Fox R I, Adamson T C, Fong S, Robinson C A, Morgan E L, Robb J A, Howell F V
J Clin Invest. 1983 Jul;72(1):52-62. doi: 10.1172/jci110984.
Lymph node (LNL) and salivary gland lymphocytes (SGL) from three patients with pseudolymphoma and primary Sjögren's syndrome (1(0)SS) were characterized with monoclonal antibodies to demonstrate (a) a predominance of T cells (greater than 80%) reactive with anti-T cell antibodies OKT4 (greater than 70%) and OKT8 (less than 20%); (b) a high prevalence of activation antigens (greater than 50% of cells reactive with antibody OKT10 and anti-Ia antibody); (c) polyclonal B cells (8-15% of all cells expressing kappa or lambda); and (d) a specific B cell subset defined by reactivity with antibody B532 that was not present in their peripheral blood. In vitro functional studies showed that both SGL and LNL provided T helper activity for immunoglobulin synthesis and that this activity could be abolished by treatment with antibody OKT4 plus complement. The SGL and LNL exhibited little natural killer, antibody-dependent cellular cytotoxicity, or cytotoxic T cell activity. Normal karyotype was observed in SGL, LNL, and peripheral blood lymphocytes (PBL) from these patients. These findings indicate that pseudolymphoma in 1(0)SS results from the infiltration of salivary glands and extraglandular tissues by nonneoplastic T helper cells. Monoclonal antibodies provide an important tool to distinguish pseudolymphoma from non-Hodgkins (B cell) lymphomas that have a markedly elevated incidence in 1(0)SS patients. Our finding of T helper cells in pseudolymphoma tissues supports the hypothesis that chronic stimulation of B cells by helper T cells leads to eventual escape of a malignant B cell clone.

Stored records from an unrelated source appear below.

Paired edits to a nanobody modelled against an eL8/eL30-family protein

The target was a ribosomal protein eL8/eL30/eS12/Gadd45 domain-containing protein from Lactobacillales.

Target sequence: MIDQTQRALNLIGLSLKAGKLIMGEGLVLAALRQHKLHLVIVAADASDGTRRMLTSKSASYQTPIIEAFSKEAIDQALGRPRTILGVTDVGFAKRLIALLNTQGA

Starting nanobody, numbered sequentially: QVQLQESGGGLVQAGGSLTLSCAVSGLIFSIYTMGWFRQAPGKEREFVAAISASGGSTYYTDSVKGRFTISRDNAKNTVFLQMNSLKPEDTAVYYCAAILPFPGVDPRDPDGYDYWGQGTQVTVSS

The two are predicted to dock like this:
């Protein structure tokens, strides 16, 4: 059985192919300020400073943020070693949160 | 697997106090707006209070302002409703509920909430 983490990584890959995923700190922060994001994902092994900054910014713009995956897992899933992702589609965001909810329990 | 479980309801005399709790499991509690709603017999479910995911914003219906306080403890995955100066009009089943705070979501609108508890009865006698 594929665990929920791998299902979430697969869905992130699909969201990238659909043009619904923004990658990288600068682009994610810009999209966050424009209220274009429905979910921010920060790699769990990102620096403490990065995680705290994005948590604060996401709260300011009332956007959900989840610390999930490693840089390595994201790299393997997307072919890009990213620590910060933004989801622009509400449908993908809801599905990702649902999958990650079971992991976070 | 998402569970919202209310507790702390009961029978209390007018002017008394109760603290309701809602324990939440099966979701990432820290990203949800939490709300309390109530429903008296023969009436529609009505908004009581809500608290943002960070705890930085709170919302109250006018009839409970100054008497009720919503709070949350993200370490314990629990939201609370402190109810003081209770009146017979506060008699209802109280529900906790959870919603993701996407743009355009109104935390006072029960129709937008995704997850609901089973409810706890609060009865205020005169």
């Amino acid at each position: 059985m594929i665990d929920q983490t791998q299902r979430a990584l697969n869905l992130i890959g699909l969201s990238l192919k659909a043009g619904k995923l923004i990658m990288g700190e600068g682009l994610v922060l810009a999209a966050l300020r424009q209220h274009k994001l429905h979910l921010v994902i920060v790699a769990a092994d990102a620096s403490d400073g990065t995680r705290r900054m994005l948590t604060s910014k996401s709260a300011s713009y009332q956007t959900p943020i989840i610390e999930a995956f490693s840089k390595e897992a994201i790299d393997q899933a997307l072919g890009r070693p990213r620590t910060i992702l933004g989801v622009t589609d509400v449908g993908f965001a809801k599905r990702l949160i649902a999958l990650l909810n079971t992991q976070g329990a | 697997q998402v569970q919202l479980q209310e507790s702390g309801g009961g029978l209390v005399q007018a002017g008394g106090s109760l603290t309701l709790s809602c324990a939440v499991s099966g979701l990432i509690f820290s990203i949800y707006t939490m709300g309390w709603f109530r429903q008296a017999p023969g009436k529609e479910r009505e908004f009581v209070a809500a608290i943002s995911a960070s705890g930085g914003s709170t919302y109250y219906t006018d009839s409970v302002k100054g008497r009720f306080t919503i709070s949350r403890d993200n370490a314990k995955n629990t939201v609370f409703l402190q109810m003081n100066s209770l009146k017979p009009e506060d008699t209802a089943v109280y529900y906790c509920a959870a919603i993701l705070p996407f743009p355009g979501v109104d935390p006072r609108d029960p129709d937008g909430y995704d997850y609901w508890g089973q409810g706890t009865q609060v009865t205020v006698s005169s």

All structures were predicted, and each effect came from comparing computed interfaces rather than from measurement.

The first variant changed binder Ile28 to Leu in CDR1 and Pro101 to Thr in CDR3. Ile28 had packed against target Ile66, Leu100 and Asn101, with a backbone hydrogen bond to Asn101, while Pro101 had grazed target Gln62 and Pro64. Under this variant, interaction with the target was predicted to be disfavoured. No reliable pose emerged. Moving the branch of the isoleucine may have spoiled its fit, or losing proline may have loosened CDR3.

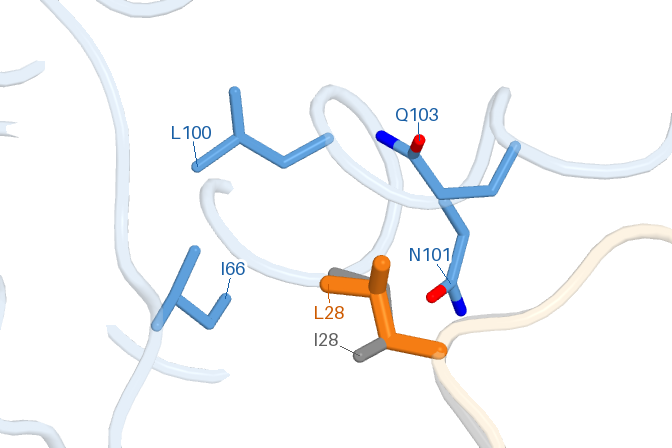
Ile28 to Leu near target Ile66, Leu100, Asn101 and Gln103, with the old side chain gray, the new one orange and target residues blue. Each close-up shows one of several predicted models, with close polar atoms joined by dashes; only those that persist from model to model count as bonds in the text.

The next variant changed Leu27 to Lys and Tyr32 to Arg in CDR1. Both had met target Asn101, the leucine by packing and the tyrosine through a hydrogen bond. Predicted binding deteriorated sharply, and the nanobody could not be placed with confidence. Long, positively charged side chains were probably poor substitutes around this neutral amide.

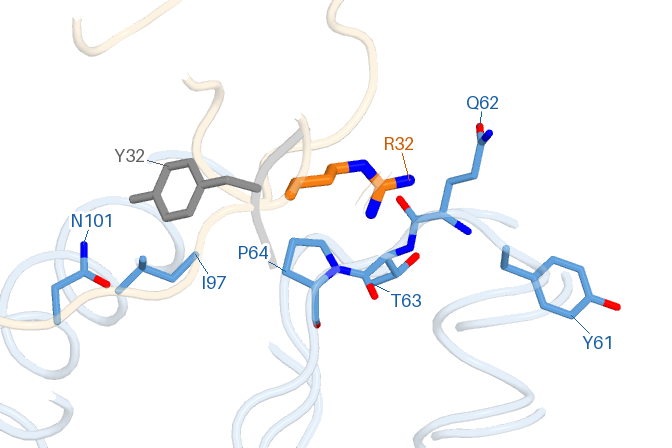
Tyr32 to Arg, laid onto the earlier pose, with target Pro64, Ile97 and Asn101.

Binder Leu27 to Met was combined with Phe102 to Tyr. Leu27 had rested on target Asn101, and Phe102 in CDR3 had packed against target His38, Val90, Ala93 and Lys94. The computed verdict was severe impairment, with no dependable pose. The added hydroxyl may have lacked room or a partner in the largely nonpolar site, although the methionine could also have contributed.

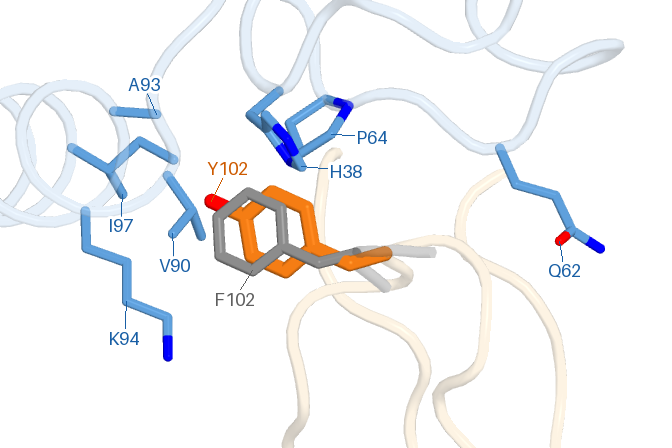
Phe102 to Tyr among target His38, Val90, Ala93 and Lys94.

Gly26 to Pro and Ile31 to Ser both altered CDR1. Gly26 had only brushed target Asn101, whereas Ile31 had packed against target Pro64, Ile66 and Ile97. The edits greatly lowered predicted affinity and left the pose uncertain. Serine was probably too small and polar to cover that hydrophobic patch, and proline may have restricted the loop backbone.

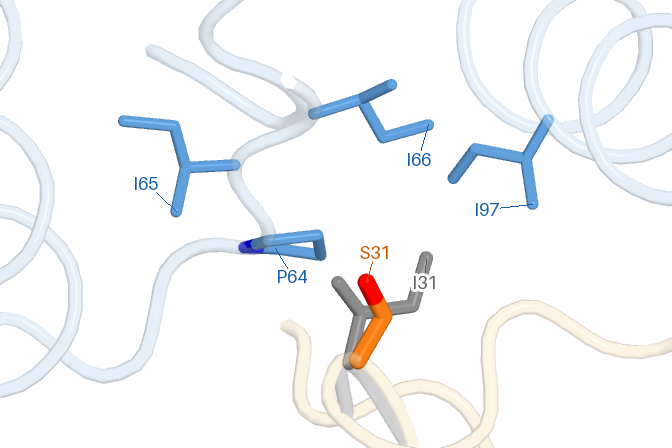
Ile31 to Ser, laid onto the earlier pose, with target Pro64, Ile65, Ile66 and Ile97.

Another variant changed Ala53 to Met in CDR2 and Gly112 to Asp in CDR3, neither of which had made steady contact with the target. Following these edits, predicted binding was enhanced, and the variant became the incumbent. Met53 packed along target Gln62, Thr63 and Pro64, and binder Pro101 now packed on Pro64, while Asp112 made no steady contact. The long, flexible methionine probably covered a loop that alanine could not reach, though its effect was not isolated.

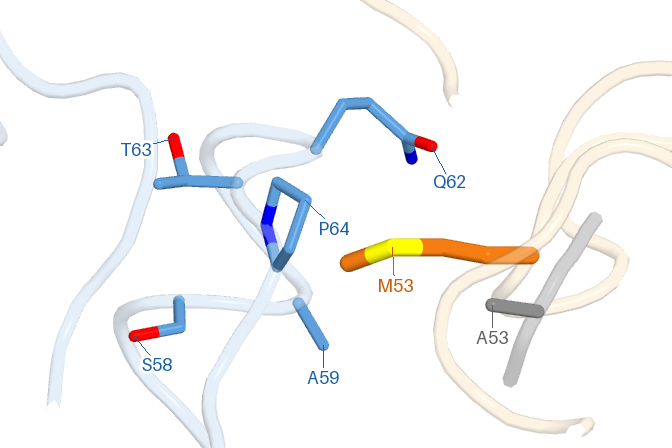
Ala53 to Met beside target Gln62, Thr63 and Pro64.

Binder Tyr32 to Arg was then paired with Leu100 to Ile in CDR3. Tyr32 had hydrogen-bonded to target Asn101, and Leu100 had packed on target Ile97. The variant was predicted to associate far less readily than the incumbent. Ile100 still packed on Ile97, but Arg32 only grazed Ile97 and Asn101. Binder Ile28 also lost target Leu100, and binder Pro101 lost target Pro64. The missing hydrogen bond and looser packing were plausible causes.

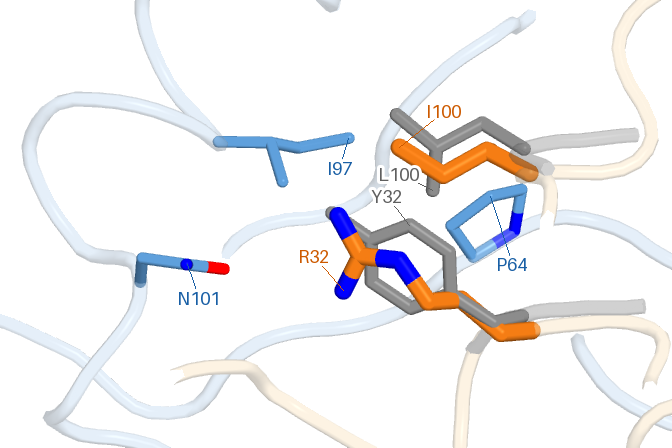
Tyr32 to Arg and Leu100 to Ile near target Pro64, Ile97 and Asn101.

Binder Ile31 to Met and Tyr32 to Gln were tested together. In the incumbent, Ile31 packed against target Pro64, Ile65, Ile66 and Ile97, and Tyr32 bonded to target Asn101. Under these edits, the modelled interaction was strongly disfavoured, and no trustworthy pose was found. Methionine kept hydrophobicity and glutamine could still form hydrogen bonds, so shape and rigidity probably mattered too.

使用单克隆抗体对3例假性淋巴瘤和原发性干燥综合征(1(0)SS)患者的淋巴结(LNL)和唾液腺淋巴细胞(SGL)进行特征分析,以证明:(a)与抗T细胞抗体OKT4(>70%)和OKT8(<20%)反应的T细胞占优势(>80%);(b)活化抗原的高发生率(>50%的细胞与抗体OKT10和抗Ia抗体反应);(c)多克隆B细胞(占所有表达κ或λ细胞的8 - 15%);以及(d)由与抗体B532反应定义的特定B细胞亚群,其在患者外周血中不存在。体外功能研究表明,SGL和LNL均为免疫球蛋白合成提供T辅助活性,且该活性可通过用抗体OKT4加补体处理而消除。SGL和LNL几乎没有自然杀伤、抗体依赖性细胞毒性或细胞毒性T细胞活性。在这些患者的SGL、LNL和外周血淋巴细胞(PBL)中观察到正常核型。这些发现表明,1(0)SS中的假性淋巴瘤是由非肿瘤性T辅助细胞浸润唾液腺和腺外组织所致。单克隆抗体为区分假性淋巴瘤与非霍奇金(B细胞)淋巴瘤提供了重要工具,后者在1(0)SS患者中的发病率显著升高。我们在假性淋巴瘤组织中发现T辅助细胞支持了这样的假说,即辅助性T细胞对B细胞的慢性刺激导致恶性B细胞克隆最终逃逸。